Agustín García Calvo, en 1926, nació con el poeta Virgilio (un 15 de octubre); tuvo un Centro privado de enseñanza en la Calle del Desengaño, tras ser expulsado por decreto de su cátedra universitaria de Filología Latina a raíz del pronunciamiento estudiantil de febrero de 1965; murió en el día de los santos todos y comunes (y no en el de uno solo: no iba con él) de 2012, y, tras reposar inerte en el Tanatorio de La Soledad de su natal Zamora, condujimos su venerable cadáver al cementerio de San Atilano -sin rezos, sin otras circunstancias concomitantes que los cantos de sus canciones en la voz de Amancio Prada, los versos de Antonio Machado que decía de memoria mientras se afeitaba recitados por Isabel Escudero, la voz entrecortada de su entrañable amigo José Luis García Rúa y la lectura del conmovedor soneto teológico del propio Agustín que, en el arranque de su Sermón de ser y no ser, proclama al principio “Enorgullécete de tu fracaso, / que sugiere lo limpio de la empresa…”, y concluye “Yo no conozco / más modo de virtud que la impotencia”-.
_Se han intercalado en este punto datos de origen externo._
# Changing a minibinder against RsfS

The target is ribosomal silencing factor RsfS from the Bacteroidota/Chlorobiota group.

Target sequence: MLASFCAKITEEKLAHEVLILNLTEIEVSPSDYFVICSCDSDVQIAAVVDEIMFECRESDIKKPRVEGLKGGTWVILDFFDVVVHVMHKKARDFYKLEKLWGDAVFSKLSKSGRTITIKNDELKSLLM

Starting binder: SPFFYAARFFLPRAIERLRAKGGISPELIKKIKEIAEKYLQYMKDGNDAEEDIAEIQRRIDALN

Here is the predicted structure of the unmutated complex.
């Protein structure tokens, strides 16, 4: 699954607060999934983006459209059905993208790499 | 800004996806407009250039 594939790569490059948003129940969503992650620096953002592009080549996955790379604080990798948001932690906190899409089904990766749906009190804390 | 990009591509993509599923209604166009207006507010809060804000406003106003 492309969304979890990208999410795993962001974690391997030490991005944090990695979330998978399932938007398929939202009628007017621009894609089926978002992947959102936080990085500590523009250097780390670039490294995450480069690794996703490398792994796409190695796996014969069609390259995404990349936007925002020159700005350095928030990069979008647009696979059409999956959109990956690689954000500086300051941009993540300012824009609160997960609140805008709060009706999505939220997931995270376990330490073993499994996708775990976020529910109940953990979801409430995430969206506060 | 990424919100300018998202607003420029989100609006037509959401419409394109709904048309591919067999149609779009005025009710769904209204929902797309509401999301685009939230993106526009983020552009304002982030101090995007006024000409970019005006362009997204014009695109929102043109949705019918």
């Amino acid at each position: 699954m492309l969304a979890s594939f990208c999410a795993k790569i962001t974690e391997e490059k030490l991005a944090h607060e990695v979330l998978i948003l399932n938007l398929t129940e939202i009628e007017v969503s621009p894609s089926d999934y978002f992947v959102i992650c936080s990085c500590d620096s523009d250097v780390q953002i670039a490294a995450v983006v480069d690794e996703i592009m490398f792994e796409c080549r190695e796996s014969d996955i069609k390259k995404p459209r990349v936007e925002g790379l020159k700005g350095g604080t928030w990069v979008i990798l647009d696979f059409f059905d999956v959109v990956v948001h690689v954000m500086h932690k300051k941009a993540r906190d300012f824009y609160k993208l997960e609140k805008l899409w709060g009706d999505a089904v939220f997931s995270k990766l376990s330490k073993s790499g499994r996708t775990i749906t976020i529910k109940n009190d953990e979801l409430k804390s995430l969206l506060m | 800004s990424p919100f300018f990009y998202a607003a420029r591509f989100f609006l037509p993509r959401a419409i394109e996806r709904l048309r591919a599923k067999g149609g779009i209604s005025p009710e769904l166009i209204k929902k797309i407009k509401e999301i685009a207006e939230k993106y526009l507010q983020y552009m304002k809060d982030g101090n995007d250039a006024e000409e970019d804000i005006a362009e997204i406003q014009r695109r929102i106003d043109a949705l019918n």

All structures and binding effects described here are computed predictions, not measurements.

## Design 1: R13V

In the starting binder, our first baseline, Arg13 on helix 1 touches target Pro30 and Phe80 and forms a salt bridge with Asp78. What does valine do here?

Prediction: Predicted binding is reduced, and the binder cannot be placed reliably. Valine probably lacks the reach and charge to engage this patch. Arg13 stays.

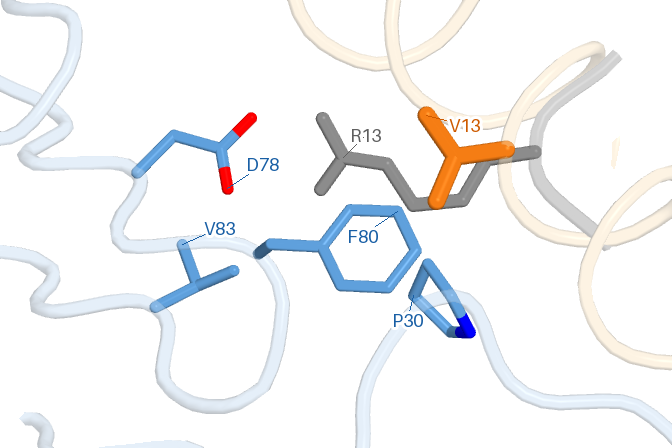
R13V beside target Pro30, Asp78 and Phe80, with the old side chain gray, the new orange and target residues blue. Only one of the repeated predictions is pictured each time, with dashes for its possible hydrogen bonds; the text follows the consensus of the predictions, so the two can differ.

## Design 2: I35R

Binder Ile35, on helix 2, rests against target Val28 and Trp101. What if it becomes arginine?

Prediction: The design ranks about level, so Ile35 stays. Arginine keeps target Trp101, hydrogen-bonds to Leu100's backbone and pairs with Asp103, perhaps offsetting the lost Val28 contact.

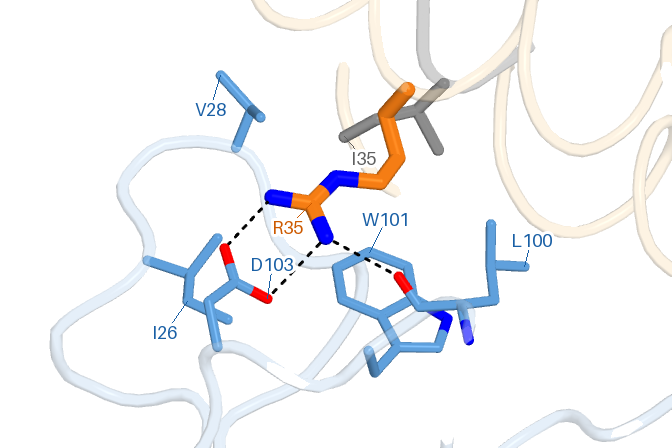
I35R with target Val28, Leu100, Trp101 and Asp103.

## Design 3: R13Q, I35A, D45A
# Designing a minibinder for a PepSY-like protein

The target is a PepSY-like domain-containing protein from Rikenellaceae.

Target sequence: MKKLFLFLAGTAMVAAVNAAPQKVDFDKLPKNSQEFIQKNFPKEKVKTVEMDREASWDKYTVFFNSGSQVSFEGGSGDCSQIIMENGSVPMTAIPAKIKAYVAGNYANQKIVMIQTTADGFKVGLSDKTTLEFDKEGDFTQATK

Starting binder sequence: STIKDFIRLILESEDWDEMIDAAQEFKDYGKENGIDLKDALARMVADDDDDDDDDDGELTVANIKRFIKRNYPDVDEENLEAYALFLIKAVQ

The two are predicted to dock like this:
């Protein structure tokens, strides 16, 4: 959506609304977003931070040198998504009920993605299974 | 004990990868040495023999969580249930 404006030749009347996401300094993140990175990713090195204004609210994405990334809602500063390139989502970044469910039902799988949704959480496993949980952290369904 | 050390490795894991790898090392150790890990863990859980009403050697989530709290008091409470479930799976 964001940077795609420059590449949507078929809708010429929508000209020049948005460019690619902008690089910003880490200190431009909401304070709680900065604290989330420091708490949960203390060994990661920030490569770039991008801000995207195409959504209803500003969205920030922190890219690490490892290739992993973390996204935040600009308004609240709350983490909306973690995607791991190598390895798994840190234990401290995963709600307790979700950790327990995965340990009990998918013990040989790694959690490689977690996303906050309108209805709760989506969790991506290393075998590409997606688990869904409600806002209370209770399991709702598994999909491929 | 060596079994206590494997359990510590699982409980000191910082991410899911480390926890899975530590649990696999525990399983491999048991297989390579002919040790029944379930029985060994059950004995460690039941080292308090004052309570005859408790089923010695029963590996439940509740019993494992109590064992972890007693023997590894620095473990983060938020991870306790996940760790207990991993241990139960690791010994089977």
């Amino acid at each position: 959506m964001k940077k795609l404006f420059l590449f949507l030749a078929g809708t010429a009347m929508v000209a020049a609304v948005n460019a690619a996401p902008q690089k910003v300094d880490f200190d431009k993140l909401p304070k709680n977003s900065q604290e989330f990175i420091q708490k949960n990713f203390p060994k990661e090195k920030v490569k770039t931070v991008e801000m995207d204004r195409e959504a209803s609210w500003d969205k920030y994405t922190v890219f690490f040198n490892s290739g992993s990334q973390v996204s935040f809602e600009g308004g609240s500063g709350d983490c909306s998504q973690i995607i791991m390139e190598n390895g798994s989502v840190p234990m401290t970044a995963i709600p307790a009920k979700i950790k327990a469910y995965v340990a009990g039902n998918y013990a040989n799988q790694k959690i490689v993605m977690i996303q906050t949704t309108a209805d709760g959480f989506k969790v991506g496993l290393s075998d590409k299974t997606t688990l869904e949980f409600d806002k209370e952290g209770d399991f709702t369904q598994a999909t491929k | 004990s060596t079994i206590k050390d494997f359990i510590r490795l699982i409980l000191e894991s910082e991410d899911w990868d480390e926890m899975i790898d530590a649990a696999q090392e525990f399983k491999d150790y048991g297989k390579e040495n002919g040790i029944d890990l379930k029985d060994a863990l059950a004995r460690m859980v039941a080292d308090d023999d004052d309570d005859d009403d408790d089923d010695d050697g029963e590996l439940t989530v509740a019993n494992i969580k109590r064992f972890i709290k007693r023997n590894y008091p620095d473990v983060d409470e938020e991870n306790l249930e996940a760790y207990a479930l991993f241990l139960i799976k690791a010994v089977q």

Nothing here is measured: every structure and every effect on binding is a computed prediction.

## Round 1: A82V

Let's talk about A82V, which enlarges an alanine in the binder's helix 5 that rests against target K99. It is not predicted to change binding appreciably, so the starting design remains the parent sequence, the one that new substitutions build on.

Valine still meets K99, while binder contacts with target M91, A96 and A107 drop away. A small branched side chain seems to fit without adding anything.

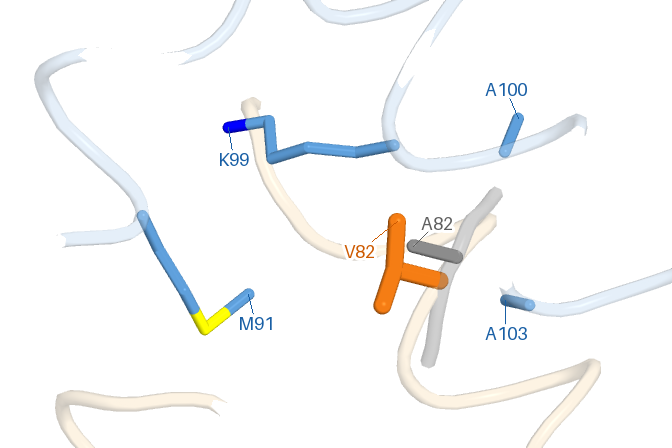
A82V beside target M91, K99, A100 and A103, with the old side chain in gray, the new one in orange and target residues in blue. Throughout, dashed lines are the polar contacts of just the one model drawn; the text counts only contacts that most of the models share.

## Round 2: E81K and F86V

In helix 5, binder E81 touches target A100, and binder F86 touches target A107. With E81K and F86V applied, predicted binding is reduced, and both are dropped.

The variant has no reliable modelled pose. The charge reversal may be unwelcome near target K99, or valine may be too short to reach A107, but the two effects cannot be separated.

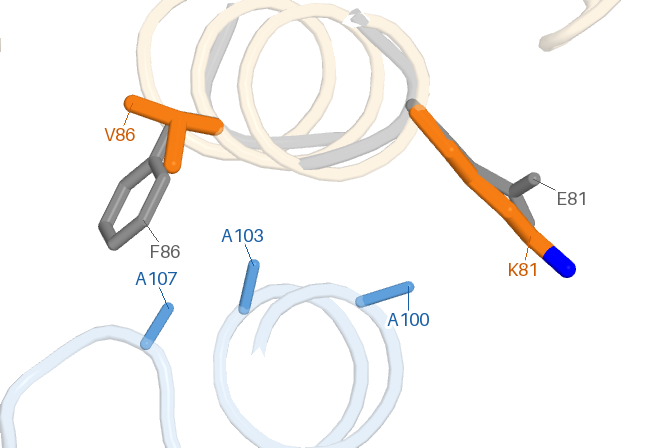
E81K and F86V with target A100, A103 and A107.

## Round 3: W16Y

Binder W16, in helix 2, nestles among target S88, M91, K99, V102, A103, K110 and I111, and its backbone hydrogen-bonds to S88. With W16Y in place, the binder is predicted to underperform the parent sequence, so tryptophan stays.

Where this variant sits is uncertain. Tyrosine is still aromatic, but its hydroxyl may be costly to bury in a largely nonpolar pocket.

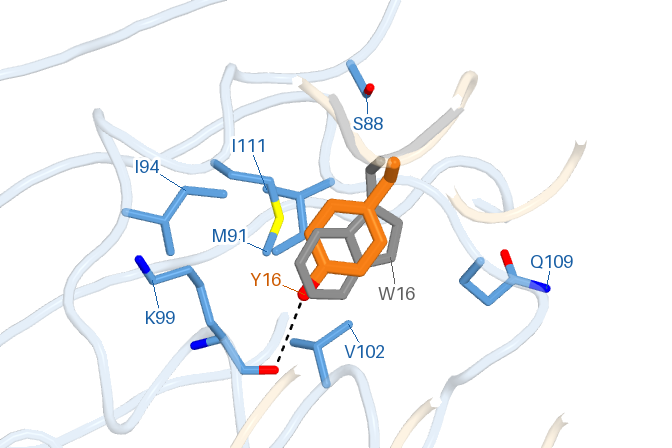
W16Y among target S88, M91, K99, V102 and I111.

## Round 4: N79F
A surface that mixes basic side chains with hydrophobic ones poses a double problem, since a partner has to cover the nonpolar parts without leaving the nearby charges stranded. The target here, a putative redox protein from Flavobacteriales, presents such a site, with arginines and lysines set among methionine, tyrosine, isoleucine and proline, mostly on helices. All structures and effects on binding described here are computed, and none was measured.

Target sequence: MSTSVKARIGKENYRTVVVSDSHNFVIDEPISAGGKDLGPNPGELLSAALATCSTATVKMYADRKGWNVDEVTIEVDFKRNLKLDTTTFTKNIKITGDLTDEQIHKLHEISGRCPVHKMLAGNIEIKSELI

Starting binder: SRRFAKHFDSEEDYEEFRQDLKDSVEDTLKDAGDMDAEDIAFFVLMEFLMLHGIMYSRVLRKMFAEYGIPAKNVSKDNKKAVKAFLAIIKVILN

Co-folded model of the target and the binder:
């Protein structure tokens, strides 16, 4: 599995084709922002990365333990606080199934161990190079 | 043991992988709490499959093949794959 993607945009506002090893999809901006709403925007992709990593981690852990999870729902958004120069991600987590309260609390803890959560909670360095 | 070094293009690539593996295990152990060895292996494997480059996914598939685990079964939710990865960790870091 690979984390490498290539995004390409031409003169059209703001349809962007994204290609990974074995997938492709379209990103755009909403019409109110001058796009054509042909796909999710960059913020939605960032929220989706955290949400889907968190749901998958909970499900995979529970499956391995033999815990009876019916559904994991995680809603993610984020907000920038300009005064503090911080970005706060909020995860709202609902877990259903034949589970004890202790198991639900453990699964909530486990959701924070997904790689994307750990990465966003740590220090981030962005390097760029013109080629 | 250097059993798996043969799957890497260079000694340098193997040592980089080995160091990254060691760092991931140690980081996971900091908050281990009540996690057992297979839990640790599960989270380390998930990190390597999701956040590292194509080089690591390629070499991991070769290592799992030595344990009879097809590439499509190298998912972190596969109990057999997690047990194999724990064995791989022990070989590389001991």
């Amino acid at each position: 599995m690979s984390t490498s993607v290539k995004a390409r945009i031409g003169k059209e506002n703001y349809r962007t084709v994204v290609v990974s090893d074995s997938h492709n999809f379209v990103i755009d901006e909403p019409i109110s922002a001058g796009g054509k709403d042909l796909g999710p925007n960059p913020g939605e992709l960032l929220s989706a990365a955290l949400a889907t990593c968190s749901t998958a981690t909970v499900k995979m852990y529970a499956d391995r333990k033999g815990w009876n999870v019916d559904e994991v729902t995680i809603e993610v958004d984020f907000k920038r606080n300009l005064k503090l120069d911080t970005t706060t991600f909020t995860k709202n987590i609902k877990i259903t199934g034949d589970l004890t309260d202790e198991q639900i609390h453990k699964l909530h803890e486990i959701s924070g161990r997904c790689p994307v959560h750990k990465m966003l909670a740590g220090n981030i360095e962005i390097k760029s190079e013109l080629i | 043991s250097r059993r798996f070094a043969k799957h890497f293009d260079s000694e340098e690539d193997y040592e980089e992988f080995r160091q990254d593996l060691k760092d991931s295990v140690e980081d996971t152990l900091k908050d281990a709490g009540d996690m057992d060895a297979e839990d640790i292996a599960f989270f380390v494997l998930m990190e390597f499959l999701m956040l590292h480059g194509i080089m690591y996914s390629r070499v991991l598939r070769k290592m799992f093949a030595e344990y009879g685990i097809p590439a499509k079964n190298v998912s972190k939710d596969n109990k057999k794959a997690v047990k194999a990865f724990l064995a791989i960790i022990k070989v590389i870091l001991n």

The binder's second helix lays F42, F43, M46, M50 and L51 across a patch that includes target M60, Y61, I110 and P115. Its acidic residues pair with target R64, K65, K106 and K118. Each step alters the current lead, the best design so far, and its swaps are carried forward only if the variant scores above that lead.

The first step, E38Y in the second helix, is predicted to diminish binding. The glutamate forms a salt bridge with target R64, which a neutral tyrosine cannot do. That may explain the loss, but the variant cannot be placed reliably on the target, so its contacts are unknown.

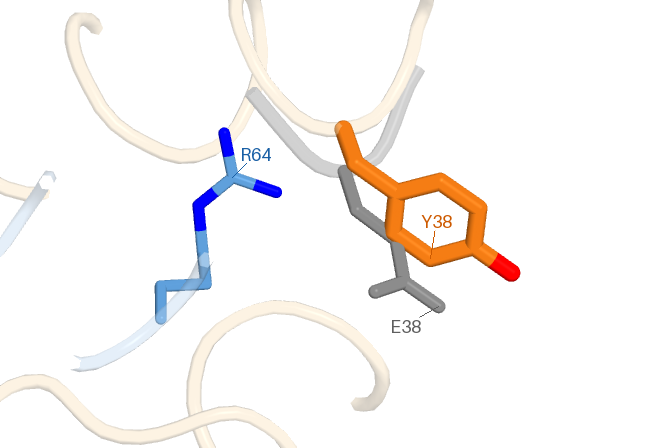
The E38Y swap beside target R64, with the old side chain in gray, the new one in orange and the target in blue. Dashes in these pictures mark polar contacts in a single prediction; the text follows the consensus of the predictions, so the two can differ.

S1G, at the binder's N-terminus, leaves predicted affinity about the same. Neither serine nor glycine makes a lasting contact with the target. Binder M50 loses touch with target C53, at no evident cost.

Como hubiera dicho Josep Pla, un “homenot”: un gran tipo. Quiso aún acudir a una cita con los filósofos de la UB una semana antes de morir; pareció desear un encuentro final con Barcino, como pretendiera don Quijote. Pero su corazón, debilitadísimo ya, feliz pero roto tras muchos jueves al sol y en Sol ejerciendo de Sócrates, indignado con los indignados del 15-M -megáfono en mano contra las mentiras del Bienestar-, se negó al empeño; conste de todas formas que, como cabal sapiens estoico, hasta el último suspiro dio ejemplo de virtud: con las energías muy menguadas, sin el cuerpo aquél, con un hilillo de voz que equivalía sin embargo a su voz portentosa de antaño, vino a morir “con las botas puestas”. Enemigo del nombre propio y de la razón particular, identificó sus últimas obras escribiendo su propio nombre entre interrogantes; fiel a su burro (leed Al burro muerto, un gran libro de poesía), solía dedicarle el requiebro de que él, el burro, no tenía opiniones sino razón. Hasta tal punto vivía en el desapego, que, amante del fútbol, era incapaz de saber quién concreto chutaba y a qué equipo individual servía: sentía solamente fascinación por el girar colectivo y descreído de la pelota. Como dejó certeramente escrito Fernando Savater en Mira por dónde -no cito al pie de la letra-, Agustín ha sido el único ejemplar de una especie que, muerto él, quedará, como es lógico, extinguida. Fue ácrata, fue libertario, pero no anarquista en el sentido clásico: “Nadie puede ser anarquista. La persona es reaccionaria por esencia. Hay algo que nos puede. Nadie es de verdad”, solía repetir.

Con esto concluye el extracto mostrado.